**** Record set ****
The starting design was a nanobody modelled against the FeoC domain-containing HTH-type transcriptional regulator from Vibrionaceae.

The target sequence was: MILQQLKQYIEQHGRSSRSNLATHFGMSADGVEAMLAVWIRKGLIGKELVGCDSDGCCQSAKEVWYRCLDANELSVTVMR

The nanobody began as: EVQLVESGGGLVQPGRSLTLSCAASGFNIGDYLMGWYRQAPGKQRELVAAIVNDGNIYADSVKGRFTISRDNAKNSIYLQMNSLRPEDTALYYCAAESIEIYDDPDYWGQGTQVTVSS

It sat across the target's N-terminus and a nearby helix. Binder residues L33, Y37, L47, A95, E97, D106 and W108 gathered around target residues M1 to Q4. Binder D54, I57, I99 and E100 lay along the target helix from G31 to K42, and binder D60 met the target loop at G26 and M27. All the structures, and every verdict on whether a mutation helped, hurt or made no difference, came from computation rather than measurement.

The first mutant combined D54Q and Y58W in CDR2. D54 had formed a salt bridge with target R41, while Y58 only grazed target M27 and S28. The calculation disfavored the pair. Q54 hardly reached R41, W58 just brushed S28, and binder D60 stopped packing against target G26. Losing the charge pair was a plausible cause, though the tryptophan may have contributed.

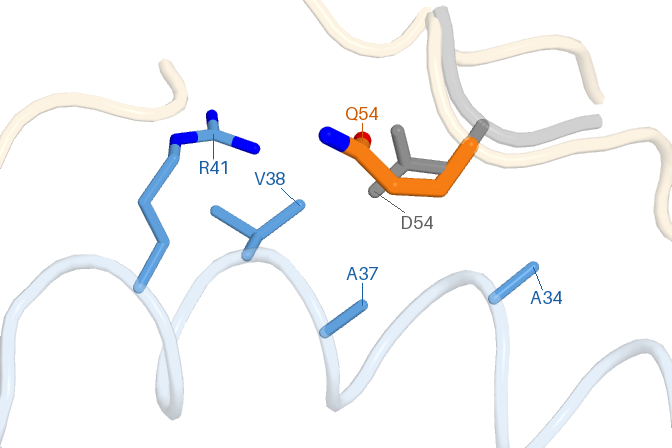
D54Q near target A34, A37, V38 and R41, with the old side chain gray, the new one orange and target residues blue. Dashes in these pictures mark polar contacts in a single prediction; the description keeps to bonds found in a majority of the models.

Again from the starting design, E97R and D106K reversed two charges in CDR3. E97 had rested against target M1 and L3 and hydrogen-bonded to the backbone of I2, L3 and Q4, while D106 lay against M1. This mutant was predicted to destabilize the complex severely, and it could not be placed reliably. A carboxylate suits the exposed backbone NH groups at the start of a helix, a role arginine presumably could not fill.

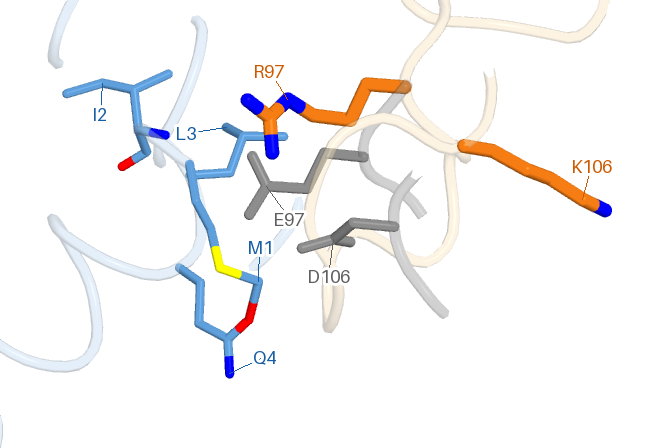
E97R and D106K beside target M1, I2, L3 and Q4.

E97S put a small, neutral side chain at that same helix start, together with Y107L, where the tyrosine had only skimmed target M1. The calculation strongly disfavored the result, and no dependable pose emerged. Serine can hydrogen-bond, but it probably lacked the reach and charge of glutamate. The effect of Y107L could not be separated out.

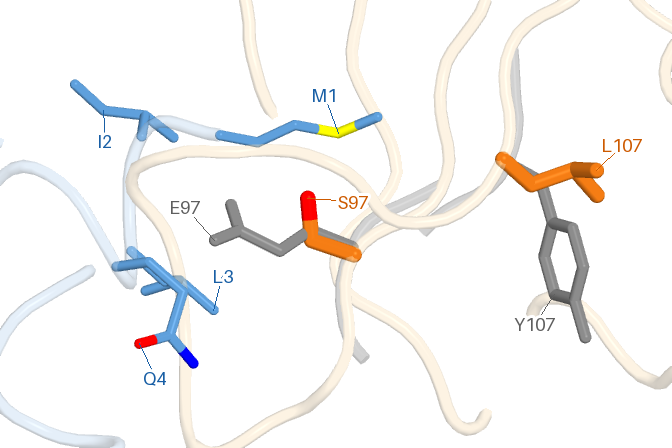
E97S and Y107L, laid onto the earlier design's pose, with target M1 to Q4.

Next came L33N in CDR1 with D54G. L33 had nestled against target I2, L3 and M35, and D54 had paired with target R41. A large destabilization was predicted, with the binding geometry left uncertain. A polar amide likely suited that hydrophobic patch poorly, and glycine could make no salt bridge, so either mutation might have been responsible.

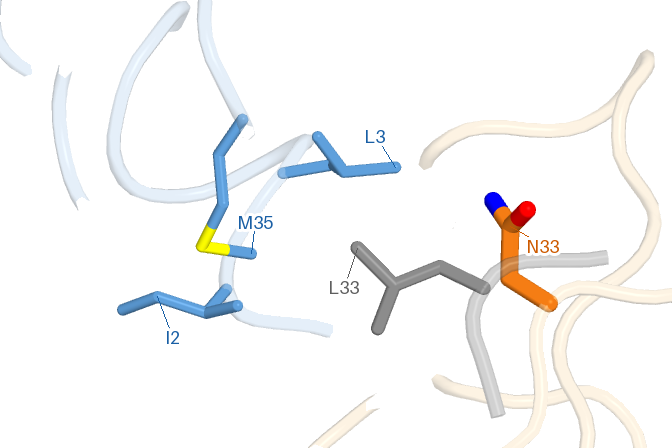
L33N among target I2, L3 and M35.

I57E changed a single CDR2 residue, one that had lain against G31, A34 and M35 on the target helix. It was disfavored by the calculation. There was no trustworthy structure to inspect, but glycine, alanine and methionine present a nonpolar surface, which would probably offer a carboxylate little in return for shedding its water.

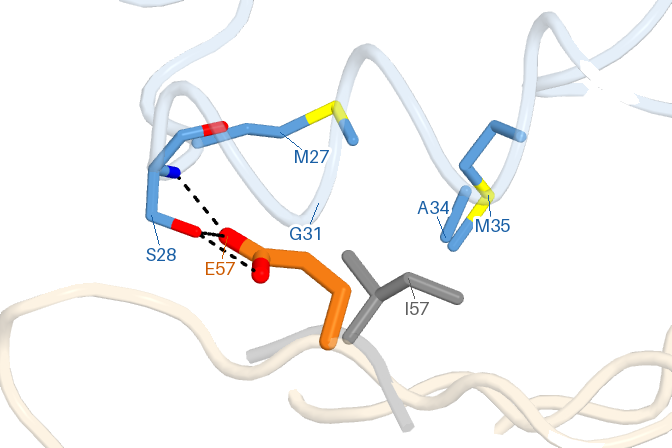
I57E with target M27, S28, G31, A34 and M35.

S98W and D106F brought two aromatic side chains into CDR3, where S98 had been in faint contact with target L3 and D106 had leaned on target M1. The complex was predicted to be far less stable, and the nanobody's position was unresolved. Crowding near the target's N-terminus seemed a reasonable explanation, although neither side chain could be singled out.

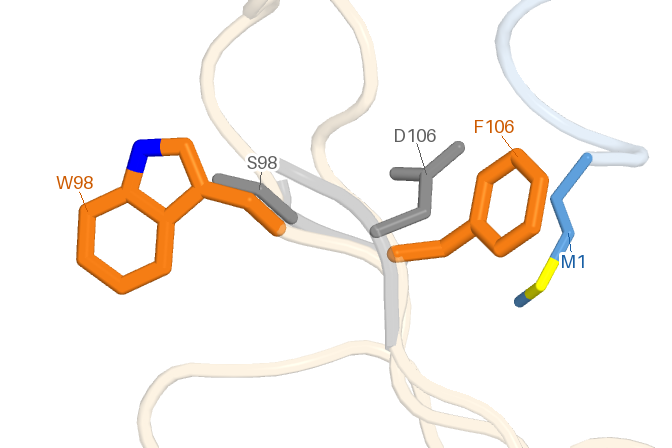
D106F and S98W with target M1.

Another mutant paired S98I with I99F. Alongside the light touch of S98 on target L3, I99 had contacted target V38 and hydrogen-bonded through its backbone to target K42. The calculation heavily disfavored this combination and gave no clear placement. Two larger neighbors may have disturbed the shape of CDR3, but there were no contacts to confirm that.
****
● Problem statement
Word for word, copy the lines from the one with "L33N among target I2, L3 and M35." through the end of the entries above, and do not include any picture.

● Exercise response
L33N among target I2, L3 and M35.

I57E changed a single CDR2 residue, one that had lain against G31, A34 and M35 on the target helix. It was disfavored by the calculation. There was no trustworthy structure to inspect, but glycine, alanine and methionine present a nonpolar surface, which would probably offer a carboxylate little in return for shedding its water.

I57E with target M27, S28, G31, A34 and M35.

S98W and D106F brought two aromatic side chains into CDR3, where S98 had been in faint contact with target L3 and D106 had leaned on target M1. The complex was predicted to be far less stable, and the nanobody's position was unresolved. Crowding near the target's N-terminus seemed a reasonable explanation, although neither side chain could be singled out.

D106F and S98W with target M1.

Another mutant paired S98I with I99F. Alongside the light touch of S98 on target L3, I99 had contacted target V38 and hydrogen-bonded through its backbone to target K42. The calculation heavily disfavored this combination and gave no clear placement. Two larger neighbors may have disturbed the shape of CDR3, but there were no contacts to confirm that.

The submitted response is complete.